Le sentiment du marché est passé de -11 % en 2024 à -1 % cette année. Le rapport de Citi Wealth indique que cette évolution reflète l'ouverture de la nouvelle administration américaine aux cryptomonnaies. Ce rapport analyse les réponses de 346 entités issues de 45 pays.
C’est intéressant, étant donné que la plupart des opinions ont baissé, à l’exception de celles concernant les fonds spéculatifs, le capital-investissement, les matières premières et les actifs numériques. En termes d’optimisme, 19 % desdentétaient optimistes quant aux actifs numériques, contre 63 % neutres et 19 % pessimistes, ce qui correspond exactement à leur opinion sur cash.

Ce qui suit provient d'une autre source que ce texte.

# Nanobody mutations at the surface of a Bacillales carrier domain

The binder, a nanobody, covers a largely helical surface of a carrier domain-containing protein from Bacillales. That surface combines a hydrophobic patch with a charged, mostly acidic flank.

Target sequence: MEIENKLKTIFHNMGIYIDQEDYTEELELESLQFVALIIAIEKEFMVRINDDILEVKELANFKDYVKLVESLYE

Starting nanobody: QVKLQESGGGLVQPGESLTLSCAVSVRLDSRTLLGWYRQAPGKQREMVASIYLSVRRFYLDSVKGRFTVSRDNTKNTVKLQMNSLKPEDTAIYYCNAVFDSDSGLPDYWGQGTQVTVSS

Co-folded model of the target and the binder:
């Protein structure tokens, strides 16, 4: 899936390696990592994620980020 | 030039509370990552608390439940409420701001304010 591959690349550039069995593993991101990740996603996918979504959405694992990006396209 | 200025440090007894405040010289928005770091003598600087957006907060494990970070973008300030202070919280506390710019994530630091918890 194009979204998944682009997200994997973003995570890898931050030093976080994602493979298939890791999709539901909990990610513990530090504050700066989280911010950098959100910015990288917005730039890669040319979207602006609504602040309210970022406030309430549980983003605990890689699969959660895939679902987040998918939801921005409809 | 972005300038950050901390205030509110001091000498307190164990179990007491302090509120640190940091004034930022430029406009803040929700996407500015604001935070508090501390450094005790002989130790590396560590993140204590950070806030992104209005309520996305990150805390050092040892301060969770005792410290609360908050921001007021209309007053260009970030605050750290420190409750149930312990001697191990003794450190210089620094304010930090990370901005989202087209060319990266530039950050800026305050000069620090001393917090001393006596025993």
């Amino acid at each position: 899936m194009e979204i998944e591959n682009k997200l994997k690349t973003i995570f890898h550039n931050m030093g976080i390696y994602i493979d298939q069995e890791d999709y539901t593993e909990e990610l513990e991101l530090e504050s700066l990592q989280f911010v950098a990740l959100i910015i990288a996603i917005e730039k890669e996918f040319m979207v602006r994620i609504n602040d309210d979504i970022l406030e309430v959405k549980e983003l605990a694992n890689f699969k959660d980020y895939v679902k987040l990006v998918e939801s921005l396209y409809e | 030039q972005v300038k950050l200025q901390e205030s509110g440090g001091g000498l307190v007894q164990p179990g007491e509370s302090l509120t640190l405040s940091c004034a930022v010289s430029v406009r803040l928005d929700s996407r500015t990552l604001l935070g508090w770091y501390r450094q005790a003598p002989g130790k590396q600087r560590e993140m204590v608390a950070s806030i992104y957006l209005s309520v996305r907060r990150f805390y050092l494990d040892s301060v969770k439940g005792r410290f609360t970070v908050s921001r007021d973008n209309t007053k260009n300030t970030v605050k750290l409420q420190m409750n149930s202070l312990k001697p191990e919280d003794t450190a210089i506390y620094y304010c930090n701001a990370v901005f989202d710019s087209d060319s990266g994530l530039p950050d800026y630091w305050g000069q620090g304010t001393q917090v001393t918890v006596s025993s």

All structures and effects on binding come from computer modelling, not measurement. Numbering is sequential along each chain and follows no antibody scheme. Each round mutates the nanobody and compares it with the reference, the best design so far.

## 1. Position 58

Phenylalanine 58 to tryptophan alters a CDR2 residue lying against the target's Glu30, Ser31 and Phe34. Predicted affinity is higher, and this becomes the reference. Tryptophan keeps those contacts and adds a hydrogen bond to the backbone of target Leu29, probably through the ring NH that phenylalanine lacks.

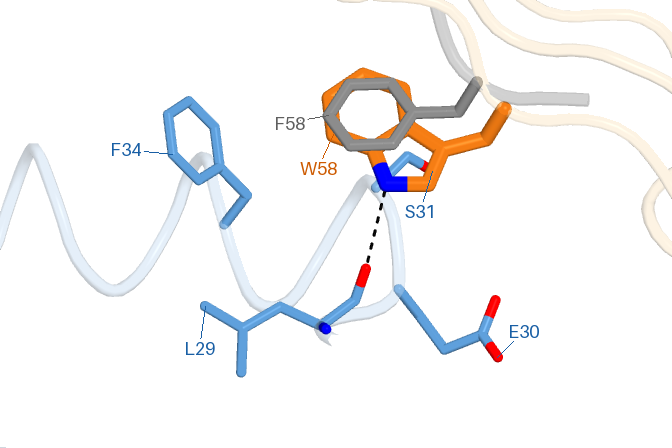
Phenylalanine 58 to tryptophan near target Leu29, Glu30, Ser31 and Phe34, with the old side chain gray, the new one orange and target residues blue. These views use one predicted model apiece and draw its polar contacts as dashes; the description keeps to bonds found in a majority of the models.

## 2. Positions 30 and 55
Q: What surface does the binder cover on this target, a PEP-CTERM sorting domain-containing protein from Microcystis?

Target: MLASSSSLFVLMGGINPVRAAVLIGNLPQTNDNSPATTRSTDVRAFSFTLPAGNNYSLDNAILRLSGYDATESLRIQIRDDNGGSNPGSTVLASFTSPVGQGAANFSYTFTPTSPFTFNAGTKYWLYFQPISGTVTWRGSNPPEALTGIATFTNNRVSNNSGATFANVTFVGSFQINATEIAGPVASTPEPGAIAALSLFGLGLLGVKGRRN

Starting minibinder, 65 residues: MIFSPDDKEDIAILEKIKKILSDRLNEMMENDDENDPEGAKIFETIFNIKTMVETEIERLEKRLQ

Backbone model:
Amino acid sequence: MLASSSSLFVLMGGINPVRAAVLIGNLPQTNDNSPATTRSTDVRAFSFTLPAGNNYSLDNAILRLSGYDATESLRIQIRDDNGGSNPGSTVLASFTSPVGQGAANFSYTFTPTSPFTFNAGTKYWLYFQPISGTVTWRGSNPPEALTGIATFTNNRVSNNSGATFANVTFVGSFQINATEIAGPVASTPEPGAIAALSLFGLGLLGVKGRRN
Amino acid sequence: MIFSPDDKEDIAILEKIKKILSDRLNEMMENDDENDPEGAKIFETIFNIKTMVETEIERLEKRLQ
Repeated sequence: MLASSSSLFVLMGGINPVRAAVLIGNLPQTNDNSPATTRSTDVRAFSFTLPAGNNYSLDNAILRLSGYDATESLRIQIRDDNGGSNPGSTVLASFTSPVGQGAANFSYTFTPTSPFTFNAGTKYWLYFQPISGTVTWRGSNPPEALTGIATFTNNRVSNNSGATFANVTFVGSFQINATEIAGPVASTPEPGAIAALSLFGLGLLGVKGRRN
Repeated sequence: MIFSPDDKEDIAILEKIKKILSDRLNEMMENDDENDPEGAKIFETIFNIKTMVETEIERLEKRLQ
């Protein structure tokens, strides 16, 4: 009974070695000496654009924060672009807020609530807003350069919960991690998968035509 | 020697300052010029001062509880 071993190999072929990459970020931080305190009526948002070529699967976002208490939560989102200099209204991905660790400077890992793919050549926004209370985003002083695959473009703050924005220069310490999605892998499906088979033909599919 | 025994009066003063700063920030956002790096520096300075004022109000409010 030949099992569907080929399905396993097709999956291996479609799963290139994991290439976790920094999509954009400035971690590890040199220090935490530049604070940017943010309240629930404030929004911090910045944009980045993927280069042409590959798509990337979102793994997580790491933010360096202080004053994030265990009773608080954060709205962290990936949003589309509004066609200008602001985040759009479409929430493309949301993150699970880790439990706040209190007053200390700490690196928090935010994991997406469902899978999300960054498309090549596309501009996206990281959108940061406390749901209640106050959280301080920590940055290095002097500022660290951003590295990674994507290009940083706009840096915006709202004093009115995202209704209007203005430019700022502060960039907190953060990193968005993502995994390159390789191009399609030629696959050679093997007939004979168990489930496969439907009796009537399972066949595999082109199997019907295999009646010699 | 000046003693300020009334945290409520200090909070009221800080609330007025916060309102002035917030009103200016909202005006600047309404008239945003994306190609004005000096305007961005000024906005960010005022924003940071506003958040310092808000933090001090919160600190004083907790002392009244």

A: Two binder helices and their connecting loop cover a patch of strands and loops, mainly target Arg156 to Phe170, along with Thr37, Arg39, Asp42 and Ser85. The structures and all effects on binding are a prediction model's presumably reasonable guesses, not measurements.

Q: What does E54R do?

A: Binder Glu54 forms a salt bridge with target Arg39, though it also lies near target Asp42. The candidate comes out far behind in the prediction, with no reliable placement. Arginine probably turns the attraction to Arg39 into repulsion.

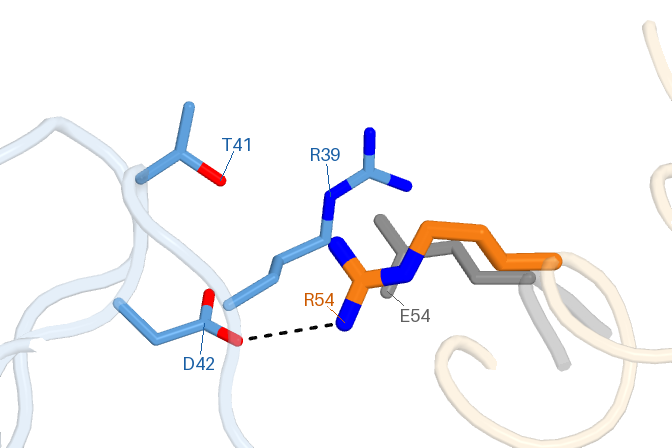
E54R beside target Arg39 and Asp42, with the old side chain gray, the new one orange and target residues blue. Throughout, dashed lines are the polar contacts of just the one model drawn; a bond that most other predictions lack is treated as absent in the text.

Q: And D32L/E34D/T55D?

Les family offices citent le manque d'expertise comme principal obstacle à l'adoption de l'IA
Historiquement, la plupart des family offices limitaient leur exposition aux cryptomonnaies à 1-5 % de leurs portefeuilles totaux. Cependant, en 2025, un rapport de BNY Mellon a souligné que ces allocations s'étaient diversifiées, les plus grands family offices (actifs sous gestion > 1 milliard de dollars) affichant une moyenne proche de 8 %, tandis que les plus petits (actifs sous gestion < 1 milliard de dollars) se situaient autour de 5 %.
D'après le rapport , les family offices anticipent une appréciation de leurs portefeuilles. Près de quatre sur dix prévoient des rendements de 10 % ou plus, plutôt que de liquider leurs actifs en réaction aux politiques tarifaires.

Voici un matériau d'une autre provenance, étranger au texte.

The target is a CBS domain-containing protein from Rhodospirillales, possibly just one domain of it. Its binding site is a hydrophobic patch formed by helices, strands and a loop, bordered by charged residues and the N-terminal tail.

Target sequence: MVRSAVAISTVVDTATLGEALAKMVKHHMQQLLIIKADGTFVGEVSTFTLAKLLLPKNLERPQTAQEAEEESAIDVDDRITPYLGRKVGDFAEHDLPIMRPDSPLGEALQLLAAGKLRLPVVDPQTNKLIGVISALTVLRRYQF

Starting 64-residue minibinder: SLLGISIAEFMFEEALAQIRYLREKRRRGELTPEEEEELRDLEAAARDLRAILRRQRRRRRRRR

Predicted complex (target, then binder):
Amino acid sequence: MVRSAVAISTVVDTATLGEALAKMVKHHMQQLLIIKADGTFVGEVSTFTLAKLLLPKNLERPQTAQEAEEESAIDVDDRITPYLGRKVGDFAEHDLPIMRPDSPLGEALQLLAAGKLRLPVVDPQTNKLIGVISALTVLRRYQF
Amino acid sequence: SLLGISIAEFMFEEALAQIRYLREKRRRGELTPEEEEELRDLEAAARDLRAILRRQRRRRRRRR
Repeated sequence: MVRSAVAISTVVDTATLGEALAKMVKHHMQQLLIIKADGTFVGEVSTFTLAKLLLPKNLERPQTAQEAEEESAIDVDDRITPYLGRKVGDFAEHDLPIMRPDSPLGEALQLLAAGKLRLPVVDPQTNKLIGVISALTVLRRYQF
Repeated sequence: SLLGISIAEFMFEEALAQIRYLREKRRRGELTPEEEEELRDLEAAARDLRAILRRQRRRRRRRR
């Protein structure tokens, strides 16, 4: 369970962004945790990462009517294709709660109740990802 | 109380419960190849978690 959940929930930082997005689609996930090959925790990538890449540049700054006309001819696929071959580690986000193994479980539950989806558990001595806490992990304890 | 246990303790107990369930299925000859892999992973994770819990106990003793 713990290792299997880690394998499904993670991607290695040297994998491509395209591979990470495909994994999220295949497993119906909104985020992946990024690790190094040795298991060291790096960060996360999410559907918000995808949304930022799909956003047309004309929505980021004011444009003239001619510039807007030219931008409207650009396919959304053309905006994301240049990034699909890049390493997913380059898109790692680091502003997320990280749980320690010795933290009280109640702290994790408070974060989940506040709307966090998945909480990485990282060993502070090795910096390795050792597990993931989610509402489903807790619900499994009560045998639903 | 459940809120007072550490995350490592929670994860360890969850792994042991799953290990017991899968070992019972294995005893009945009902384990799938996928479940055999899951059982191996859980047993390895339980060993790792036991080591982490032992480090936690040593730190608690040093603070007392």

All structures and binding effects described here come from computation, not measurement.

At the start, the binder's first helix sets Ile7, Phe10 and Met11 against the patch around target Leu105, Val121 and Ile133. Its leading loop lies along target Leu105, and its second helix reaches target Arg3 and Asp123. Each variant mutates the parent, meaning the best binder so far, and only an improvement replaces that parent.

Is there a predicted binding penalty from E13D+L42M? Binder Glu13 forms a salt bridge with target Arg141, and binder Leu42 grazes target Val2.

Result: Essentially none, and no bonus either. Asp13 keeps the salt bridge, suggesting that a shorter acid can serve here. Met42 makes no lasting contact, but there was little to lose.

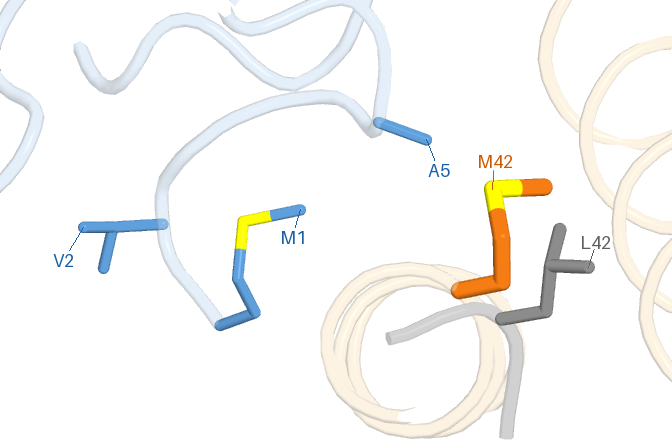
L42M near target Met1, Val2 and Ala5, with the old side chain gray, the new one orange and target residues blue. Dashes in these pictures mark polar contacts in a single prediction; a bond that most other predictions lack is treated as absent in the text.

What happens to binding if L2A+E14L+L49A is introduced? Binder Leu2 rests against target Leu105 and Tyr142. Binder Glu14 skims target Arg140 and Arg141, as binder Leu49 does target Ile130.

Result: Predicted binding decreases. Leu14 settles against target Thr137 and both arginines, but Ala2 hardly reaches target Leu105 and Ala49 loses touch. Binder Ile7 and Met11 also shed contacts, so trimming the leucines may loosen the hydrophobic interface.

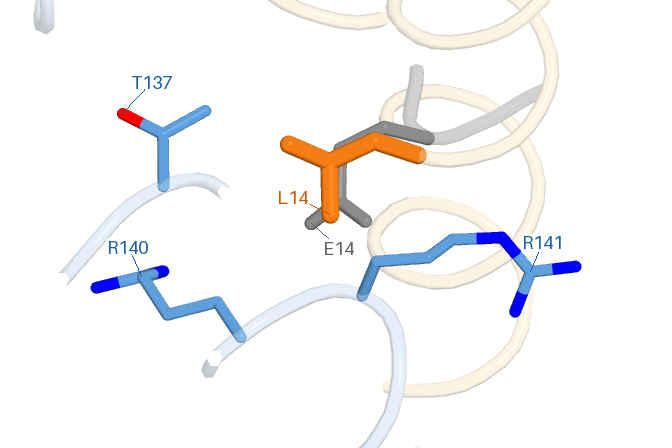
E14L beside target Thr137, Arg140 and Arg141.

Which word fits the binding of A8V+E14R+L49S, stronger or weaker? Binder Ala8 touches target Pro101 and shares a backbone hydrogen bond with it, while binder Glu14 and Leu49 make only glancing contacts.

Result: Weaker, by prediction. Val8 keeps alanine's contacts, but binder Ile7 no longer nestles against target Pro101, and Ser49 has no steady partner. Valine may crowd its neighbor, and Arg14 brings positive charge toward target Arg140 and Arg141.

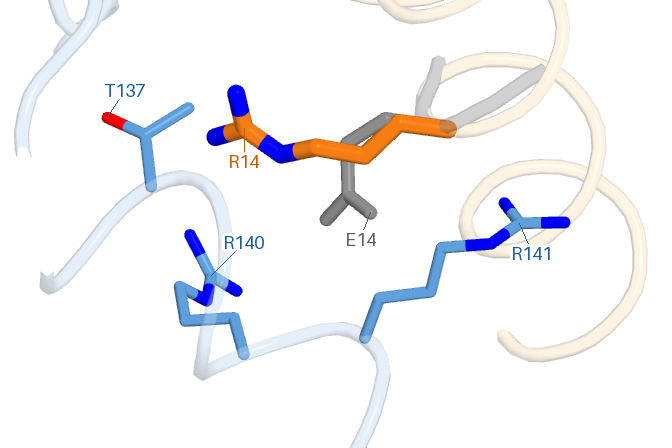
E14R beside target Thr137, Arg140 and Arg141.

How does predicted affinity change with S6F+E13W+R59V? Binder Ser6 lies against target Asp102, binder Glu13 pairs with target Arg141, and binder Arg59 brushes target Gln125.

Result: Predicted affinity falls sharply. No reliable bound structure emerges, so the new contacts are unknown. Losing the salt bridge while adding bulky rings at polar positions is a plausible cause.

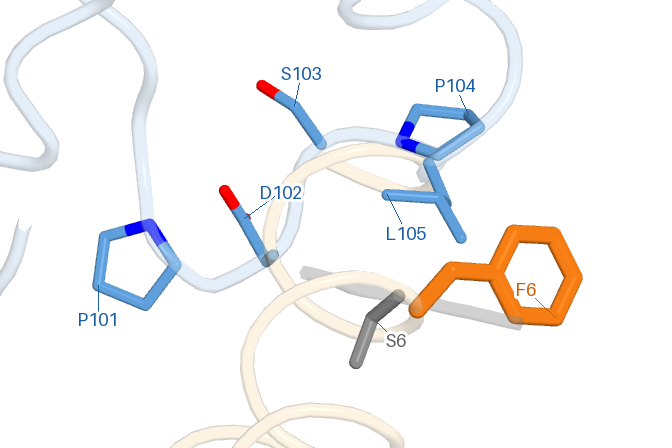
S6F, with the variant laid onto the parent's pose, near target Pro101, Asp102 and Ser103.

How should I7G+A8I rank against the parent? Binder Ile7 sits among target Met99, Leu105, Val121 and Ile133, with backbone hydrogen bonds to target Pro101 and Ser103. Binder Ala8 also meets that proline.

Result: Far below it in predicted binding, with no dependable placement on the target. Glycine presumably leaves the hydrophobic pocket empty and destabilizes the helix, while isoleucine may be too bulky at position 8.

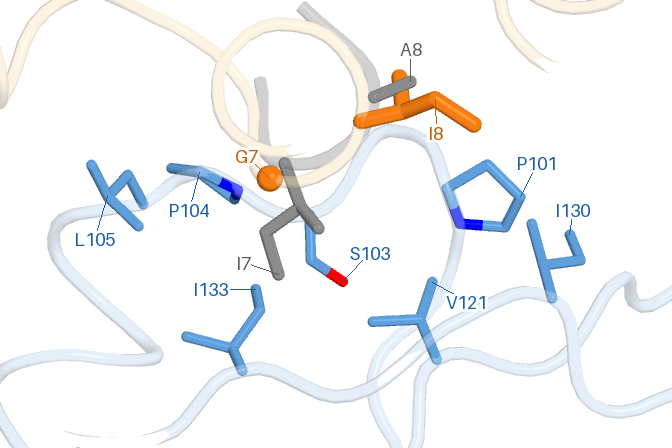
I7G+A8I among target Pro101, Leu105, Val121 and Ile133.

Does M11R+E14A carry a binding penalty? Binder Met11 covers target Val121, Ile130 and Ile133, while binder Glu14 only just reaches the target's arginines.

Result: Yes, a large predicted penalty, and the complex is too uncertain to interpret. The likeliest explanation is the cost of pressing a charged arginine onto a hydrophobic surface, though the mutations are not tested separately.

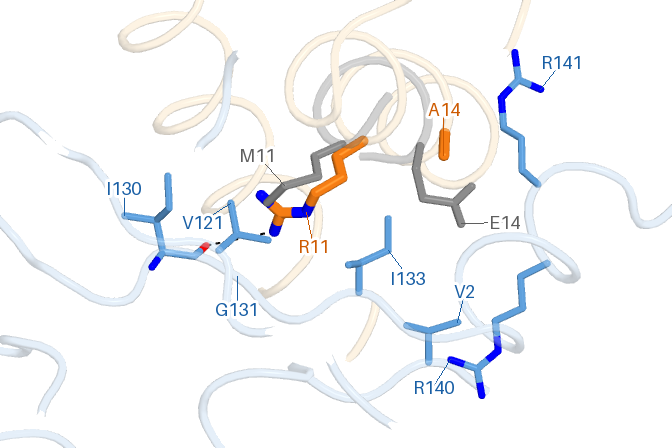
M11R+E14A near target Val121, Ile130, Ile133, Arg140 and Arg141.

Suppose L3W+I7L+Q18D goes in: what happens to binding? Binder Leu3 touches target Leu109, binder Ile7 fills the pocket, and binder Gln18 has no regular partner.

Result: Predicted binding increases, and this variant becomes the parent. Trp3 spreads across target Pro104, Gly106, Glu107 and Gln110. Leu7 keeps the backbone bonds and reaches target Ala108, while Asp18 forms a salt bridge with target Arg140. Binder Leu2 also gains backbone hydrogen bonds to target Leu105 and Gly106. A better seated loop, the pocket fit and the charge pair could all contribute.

Les family offices se sont également tournés vers des zones géographiques et des secteurs plus défensifs, tout en conservant leurs allocations globales, avec une légère diminution cash . Selon le rapport, ils ont globalement maintenu leurs allocations d'actifs, la moitié d'entre eux conservant leurs investissements en titres à revenu fixe et les deux tiers les maintenant dans l'immobilier.
Le secteur du capital-investissement a connu le mouvement haussier le plus notable, les investissements augmentant par rapport à ceux diminuant de 26 %.
Les family offices étaient principalement préoccupés par les guerres commerciales (60 %), les relations sino-américaines constituant la deuxième source d'inquiétude (43 %), suivies par la résurgence de l'inflation (37 %). Le conflit au Moyen-Orient et la guerre russo-ukrainienne étaient perçus comme des risques nettement moins importants (14 % et 9 % respectivement).
De plus,dentrépondants de family offices qui ont évoqué le sujet du déploiement de l'IA a doublé dans l'enquête de cette année par rapport à 2024. Ils s'intéressent à l'automatisation des tâches opérationnelles (22 %) et à l'analyse ou à la prévision des investissements (22 %).
L'IA n'est pas encore intégrée à toutes les fonctions, notamment dans les domaines liés aux risques et à la conformité. Pour la plupart des family offices, les principaux obstacles sont le manque d'expertise interne (57 %), une sensibilisation limitée (34 %) et des préoccupations concernant la cybersécurité et le retour sur investissement.